Whatever one thinks of Mr Kim’s record in office, there is no question about the need to open up the opaque process by which he was appointed. The World Bank’s legitimacy in the eyes of the developing world has long been undermined by US dominance. This has provided a justification for China gradually to usurp its role, through bilateral lending and through sponsorship of competing institutions such as the Asian Infrastructure Investment Bank.
Other international institutions are rising to the challenge, with the competition for the post of UN secretary-general opened up to scrutiny and subject to explicit diversity objectives.
The rules governing the appointment of the World Bank president are not prescriptive, so it would be entirely possible for the board to decide on a more open and meritocratic procedure.
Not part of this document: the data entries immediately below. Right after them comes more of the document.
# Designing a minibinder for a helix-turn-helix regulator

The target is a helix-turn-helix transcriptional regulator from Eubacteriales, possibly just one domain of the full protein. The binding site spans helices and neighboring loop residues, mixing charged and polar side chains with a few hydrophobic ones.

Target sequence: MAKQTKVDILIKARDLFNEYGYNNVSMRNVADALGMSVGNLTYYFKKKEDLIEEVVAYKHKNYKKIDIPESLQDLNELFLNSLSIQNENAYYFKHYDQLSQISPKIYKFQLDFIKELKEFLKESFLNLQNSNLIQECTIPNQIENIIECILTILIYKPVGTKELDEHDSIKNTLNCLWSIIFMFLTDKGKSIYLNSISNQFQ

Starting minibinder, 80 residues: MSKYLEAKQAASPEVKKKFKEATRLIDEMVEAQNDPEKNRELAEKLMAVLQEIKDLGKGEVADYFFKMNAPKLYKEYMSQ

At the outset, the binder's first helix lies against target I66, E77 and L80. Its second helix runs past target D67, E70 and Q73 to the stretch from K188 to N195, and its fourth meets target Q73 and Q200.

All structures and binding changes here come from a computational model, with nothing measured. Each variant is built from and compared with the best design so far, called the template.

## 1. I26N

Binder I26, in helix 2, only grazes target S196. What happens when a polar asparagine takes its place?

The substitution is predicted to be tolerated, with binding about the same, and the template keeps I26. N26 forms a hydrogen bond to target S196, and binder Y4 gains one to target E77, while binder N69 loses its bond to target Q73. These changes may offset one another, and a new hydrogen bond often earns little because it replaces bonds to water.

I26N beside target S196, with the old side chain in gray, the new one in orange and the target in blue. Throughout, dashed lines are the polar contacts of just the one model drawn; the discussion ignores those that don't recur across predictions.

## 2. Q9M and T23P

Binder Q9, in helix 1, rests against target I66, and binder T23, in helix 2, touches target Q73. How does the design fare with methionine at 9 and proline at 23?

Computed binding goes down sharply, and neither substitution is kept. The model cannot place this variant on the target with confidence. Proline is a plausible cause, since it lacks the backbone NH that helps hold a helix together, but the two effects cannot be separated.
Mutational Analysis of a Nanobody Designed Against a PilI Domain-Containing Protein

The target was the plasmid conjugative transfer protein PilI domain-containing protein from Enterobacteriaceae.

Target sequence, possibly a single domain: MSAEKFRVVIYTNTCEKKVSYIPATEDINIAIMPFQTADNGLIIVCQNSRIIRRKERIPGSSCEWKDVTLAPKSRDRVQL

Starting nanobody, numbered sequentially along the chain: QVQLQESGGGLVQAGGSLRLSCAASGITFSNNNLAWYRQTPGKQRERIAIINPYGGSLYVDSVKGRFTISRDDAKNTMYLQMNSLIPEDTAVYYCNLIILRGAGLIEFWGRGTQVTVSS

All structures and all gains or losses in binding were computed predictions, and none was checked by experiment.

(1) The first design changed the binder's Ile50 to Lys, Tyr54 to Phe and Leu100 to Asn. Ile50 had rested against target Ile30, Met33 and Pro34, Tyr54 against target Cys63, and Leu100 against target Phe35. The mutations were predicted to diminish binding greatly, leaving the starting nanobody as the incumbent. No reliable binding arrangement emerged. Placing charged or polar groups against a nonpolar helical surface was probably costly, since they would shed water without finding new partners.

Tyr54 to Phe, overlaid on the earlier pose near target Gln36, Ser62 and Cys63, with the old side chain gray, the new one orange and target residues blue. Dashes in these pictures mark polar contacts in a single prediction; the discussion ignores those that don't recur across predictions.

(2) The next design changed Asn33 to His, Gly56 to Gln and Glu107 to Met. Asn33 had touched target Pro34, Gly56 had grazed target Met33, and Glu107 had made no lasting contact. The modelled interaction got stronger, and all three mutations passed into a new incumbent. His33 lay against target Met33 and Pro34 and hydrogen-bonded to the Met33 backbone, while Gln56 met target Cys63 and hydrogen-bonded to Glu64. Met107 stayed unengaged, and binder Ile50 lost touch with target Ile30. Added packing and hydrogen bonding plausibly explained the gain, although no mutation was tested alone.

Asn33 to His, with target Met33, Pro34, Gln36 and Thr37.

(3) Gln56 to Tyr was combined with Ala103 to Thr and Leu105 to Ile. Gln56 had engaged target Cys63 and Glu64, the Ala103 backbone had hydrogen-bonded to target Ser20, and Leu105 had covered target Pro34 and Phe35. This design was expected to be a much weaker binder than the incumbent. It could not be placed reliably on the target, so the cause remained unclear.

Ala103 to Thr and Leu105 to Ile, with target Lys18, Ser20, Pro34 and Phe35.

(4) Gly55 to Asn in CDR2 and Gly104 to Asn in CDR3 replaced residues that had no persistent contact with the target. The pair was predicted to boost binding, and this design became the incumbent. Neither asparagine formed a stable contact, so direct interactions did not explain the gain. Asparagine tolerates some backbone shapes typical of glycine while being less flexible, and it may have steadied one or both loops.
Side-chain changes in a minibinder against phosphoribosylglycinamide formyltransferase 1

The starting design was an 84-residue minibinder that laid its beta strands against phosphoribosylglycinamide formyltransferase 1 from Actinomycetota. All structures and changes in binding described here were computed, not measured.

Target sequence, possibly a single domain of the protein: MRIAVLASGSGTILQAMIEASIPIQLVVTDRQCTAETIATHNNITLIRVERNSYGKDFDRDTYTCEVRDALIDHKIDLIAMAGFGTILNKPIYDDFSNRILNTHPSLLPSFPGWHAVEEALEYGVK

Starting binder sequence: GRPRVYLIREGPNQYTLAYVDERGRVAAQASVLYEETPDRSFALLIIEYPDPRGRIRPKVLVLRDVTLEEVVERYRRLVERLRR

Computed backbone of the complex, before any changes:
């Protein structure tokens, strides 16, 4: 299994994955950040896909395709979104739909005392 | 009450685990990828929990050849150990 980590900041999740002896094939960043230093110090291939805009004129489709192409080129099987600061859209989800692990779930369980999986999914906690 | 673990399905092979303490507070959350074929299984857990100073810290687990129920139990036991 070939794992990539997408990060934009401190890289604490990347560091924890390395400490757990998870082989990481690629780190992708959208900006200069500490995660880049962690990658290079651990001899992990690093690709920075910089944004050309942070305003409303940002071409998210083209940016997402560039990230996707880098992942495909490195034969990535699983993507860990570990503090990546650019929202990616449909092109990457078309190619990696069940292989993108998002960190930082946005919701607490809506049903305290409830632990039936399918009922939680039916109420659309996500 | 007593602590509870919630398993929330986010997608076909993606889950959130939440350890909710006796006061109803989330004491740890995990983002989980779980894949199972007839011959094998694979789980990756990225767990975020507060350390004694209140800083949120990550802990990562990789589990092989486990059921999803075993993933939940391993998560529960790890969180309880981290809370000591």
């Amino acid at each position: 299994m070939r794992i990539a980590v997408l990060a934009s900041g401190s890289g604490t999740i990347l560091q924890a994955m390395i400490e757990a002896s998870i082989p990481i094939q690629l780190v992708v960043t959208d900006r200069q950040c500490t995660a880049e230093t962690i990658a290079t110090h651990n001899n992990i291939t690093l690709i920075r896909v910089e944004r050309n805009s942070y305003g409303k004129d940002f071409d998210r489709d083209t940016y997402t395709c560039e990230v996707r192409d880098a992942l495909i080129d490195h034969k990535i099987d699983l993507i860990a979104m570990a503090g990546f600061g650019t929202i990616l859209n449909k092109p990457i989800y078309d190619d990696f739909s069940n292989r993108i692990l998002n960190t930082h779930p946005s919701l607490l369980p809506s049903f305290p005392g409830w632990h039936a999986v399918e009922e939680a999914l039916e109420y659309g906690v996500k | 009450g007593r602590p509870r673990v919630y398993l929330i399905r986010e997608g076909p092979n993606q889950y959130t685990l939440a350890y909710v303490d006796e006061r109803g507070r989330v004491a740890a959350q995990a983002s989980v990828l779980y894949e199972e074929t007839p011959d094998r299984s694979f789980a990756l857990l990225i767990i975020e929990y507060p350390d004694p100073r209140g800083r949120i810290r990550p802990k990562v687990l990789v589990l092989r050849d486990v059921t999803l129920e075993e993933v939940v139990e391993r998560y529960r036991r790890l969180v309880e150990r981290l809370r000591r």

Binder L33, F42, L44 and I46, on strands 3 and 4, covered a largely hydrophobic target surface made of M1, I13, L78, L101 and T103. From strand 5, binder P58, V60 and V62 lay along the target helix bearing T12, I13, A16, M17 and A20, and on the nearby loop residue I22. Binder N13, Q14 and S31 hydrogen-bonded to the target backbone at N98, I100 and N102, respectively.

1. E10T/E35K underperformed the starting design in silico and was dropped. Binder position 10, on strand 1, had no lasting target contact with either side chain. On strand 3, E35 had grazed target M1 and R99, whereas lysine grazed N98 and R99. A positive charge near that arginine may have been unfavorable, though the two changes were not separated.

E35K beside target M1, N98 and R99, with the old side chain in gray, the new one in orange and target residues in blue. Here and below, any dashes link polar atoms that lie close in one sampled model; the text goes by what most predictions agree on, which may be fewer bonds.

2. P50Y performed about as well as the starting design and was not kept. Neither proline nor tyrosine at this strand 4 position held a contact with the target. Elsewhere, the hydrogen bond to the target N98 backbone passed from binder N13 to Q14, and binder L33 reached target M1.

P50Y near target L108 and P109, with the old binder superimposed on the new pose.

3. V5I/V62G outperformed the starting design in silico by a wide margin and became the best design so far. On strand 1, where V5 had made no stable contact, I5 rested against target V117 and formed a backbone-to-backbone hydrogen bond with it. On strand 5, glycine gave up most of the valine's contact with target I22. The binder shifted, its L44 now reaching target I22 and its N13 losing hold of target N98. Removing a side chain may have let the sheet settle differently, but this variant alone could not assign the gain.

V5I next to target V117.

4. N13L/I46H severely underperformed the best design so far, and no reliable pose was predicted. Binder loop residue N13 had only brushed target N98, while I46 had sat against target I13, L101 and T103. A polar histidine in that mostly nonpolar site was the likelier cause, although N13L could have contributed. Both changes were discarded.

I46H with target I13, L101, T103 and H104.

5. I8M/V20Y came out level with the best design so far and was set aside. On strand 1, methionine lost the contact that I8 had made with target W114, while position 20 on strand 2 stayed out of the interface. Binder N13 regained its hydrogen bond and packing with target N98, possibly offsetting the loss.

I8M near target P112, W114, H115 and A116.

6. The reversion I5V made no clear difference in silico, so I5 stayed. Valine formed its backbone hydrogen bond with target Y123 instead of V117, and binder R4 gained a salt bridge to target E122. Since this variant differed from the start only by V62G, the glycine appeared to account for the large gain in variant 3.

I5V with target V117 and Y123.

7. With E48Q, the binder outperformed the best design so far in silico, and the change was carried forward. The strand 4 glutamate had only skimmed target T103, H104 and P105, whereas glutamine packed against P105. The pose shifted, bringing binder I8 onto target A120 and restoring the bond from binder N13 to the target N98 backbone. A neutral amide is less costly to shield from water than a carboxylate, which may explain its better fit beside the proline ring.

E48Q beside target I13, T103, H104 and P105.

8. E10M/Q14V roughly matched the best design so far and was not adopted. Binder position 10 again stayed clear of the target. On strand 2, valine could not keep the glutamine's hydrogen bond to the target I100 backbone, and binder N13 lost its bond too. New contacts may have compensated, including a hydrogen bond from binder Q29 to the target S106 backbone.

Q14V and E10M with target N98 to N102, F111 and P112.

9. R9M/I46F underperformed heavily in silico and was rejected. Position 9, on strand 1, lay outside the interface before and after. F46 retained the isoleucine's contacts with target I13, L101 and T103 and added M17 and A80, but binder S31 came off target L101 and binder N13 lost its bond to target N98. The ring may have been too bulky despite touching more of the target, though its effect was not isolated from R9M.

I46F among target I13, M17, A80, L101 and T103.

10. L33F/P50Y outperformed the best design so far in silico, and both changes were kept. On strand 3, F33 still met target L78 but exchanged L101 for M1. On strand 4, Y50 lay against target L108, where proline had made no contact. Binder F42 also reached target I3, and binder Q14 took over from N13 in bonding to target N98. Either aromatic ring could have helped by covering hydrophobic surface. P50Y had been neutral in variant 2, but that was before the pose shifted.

The right course would be to allow a search committee to draw up a shortlist of candidates, rather than leaving it to powerful shareholders to jump in with their own nominations. But voting weight on the board will still determine the final decision. No matter how strong the shortlist, it will make no difference if the result is still a backroom stitch-up by western countries.
The US refusal to relax its stranglehold on the World Bank presidency is understandable but short-sighted. No matter who runs the Bank, the US will remain the biggest shareholder, with immense influence. Yet if it continues to view the institution purely as an instrument of American power, it will weaken the World Bank’s shaky credibility, to its own detriment.